§ Work request:
Find the line containing "## 2. H:Asn59" in the data below and repeat it, along with all later lines, exactly through the last one.

§ Dataset excerpts:
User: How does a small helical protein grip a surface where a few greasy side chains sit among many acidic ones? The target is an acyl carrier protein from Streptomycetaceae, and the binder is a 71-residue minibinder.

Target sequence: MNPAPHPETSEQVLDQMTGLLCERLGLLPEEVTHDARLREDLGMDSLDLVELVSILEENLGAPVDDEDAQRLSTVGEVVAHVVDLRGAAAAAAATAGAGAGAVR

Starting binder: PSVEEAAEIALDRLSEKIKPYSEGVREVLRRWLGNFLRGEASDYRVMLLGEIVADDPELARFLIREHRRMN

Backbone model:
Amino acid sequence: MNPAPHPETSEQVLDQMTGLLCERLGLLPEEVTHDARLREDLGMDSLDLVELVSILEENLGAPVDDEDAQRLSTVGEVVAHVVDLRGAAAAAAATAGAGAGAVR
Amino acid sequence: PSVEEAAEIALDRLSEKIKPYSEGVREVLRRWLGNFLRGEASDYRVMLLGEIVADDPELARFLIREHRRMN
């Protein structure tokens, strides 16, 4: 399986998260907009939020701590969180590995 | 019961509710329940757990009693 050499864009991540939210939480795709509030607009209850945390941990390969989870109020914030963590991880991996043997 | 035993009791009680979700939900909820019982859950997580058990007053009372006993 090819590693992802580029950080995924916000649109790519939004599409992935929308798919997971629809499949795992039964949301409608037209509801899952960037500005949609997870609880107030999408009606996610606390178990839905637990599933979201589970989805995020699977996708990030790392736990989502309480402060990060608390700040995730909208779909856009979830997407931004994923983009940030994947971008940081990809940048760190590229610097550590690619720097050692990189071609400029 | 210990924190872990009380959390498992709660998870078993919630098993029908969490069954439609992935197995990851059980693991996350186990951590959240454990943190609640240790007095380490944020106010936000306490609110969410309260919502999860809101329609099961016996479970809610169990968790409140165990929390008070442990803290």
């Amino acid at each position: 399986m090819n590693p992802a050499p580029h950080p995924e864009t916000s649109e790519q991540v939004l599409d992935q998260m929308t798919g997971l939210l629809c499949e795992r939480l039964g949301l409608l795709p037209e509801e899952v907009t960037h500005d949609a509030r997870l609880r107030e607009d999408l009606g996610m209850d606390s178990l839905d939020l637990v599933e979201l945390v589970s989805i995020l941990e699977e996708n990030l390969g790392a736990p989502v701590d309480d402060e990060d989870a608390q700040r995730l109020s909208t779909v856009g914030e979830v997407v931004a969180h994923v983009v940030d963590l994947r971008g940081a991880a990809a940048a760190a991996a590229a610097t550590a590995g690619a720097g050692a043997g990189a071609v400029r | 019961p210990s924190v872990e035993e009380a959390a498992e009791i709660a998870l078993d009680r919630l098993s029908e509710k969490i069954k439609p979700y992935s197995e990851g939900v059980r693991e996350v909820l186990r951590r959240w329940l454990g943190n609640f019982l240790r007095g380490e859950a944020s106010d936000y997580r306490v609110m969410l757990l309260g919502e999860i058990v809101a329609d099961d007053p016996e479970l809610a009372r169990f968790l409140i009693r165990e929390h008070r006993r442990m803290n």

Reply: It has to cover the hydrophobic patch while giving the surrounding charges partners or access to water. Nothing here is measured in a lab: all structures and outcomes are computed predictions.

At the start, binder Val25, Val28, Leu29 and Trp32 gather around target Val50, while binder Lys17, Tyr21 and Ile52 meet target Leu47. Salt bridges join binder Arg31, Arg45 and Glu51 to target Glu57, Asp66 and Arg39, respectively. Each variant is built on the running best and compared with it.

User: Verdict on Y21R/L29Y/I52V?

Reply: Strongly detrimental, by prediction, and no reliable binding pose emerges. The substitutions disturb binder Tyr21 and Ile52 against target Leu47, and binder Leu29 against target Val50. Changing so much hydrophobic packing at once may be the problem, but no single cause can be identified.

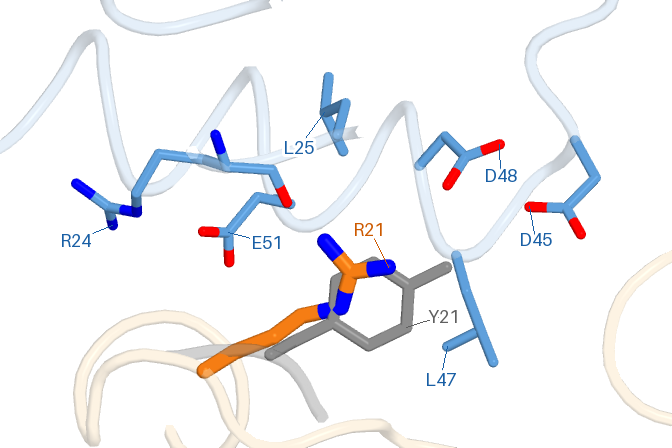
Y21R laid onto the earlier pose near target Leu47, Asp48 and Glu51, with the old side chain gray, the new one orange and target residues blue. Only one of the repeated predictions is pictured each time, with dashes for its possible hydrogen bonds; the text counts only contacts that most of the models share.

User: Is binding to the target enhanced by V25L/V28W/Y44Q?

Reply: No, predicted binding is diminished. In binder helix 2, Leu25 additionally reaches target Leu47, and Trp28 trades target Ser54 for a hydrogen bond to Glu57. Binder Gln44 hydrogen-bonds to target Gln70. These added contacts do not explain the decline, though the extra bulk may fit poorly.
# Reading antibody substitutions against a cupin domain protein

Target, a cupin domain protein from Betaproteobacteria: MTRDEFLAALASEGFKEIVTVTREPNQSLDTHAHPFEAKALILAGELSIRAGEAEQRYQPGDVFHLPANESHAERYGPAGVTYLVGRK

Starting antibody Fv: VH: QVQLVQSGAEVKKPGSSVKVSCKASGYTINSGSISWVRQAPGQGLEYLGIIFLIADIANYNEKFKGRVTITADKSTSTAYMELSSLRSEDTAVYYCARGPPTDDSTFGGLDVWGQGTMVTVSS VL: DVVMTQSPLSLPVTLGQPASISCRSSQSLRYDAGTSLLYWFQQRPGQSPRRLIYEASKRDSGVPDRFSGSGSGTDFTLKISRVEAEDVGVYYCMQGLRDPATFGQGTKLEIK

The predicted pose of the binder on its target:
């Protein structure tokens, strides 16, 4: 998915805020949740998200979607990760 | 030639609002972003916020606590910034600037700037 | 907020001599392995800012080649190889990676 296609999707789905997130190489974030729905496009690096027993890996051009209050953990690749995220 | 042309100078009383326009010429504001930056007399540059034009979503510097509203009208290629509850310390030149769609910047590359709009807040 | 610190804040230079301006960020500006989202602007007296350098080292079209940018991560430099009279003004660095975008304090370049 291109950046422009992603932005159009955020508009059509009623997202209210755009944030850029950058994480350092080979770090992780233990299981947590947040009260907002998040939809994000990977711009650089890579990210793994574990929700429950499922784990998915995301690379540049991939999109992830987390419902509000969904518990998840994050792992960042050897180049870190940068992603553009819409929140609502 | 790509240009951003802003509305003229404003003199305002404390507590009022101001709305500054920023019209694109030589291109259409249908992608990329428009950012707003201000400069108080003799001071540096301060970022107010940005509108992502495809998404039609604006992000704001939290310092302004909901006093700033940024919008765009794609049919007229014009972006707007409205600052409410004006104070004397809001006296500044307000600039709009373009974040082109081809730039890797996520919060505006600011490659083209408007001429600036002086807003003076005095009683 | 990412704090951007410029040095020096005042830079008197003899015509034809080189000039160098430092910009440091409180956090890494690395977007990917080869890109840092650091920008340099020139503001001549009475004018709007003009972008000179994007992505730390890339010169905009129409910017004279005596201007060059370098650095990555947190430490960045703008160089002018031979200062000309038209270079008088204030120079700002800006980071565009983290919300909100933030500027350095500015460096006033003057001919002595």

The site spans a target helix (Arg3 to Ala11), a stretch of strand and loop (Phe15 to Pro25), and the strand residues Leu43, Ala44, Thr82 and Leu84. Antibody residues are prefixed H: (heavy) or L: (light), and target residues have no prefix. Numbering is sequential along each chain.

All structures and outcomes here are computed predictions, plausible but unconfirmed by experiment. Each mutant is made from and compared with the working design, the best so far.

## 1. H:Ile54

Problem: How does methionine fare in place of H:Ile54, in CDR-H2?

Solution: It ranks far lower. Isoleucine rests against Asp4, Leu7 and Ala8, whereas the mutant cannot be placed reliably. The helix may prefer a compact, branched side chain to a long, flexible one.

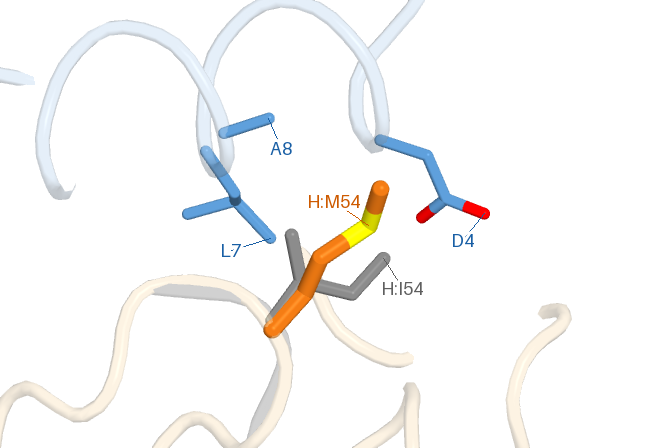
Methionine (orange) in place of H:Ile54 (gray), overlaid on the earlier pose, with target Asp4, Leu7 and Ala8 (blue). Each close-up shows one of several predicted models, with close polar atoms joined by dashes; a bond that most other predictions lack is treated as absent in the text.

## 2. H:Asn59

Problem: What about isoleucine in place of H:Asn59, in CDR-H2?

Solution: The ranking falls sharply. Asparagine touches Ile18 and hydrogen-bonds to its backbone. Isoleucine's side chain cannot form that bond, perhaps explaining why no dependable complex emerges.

§ Written response:
## 2. H:Asn59

Problem: What about isoleucine in place of H:Asn59, in CDR-H2?

Solution: The ranking falls sharply. Asparagine touches Ile18 and hydrogen-bonds to its backbone. Isoleucine's side chain cannot form that bond, perhaps explaining why no dependable complex emerges.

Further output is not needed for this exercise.